━━ Provided information ━━

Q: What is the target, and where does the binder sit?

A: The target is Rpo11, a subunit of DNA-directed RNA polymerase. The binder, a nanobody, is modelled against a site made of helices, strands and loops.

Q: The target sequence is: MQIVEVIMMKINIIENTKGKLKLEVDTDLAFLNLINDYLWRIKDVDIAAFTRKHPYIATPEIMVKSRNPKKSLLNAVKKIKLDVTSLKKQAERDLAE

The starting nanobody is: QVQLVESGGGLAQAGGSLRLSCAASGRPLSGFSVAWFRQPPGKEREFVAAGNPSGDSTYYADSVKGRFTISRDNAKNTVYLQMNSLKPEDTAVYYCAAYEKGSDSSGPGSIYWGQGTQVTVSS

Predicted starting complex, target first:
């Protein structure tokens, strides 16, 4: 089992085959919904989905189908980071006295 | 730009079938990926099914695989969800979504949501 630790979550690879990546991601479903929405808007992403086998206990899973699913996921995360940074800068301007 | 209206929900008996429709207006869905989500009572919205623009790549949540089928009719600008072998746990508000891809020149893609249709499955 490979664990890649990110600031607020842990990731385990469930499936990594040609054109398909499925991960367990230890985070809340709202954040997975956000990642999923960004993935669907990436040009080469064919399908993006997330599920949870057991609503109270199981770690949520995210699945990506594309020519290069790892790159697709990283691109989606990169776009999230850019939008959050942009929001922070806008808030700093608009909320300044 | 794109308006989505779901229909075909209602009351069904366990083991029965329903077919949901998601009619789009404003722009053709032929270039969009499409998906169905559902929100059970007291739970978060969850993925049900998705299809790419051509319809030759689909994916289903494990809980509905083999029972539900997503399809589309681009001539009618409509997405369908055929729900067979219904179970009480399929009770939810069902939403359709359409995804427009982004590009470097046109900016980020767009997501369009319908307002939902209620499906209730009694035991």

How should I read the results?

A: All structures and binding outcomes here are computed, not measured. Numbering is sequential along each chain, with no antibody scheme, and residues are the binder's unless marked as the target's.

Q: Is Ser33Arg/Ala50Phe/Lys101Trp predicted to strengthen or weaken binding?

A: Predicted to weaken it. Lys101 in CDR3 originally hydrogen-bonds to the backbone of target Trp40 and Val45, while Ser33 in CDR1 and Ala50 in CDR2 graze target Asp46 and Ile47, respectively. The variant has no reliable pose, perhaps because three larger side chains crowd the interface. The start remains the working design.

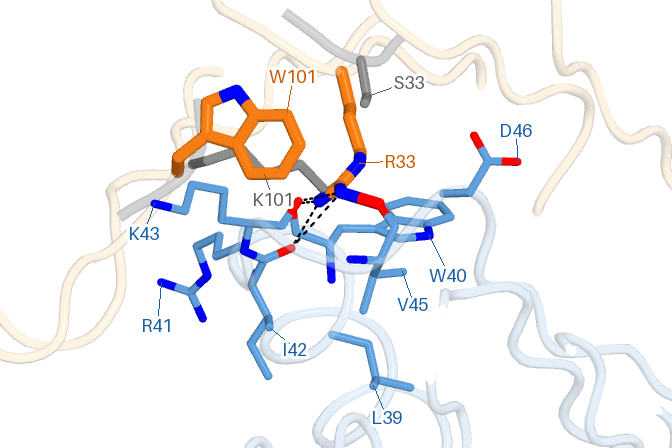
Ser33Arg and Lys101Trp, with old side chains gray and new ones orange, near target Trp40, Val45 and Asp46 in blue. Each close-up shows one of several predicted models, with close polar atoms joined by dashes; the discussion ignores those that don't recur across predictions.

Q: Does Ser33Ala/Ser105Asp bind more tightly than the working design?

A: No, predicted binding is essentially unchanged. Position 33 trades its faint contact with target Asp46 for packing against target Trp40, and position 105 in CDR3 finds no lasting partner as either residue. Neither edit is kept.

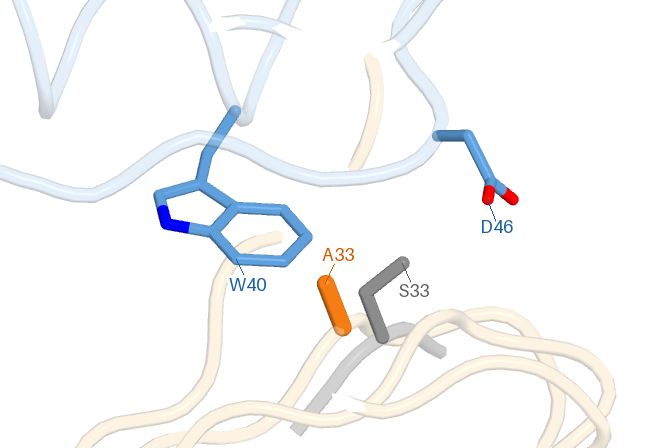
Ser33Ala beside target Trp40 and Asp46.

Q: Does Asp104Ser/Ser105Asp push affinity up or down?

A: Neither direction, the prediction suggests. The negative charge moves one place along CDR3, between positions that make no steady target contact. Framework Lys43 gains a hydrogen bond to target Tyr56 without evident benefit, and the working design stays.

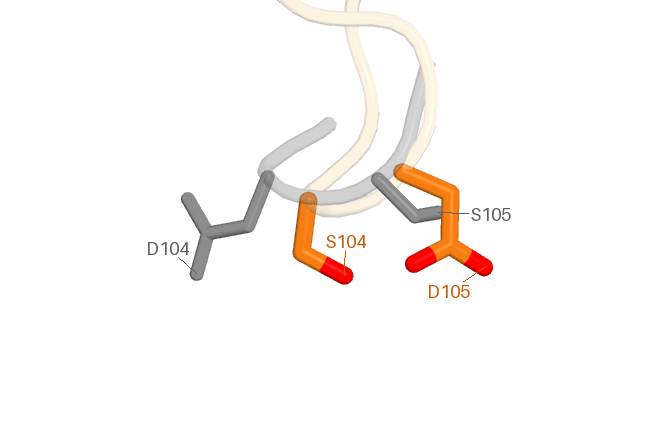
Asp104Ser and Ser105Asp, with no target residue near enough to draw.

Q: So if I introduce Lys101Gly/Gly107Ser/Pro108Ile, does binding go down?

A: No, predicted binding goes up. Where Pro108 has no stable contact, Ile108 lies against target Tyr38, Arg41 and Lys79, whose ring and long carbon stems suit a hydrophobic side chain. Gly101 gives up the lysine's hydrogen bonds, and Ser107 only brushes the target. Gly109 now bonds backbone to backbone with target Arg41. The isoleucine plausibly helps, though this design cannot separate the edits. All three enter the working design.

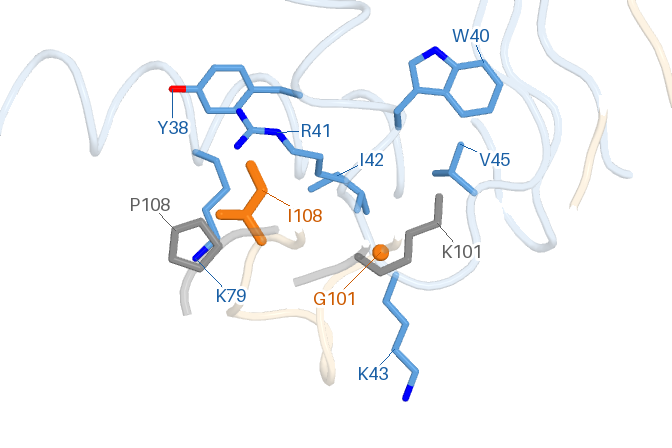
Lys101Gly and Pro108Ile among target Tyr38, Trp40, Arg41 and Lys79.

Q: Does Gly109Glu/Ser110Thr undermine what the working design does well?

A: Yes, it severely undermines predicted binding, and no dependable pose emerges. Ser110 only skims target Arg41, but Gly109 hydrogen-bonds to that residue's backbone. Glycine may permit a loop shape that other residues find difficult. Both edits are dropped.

━━━

> Exercise instructions: Exact lines only, please: output the listing from the first line to the line with "A: The target", both included.

> Task answer:
Q: What is the target, and where does the binder sit?

A: The target is Rpo11, a subunit of DNA-directed RNA polymerase. The binder, a nanobody, is modelled against a site made of helices, strands and loops.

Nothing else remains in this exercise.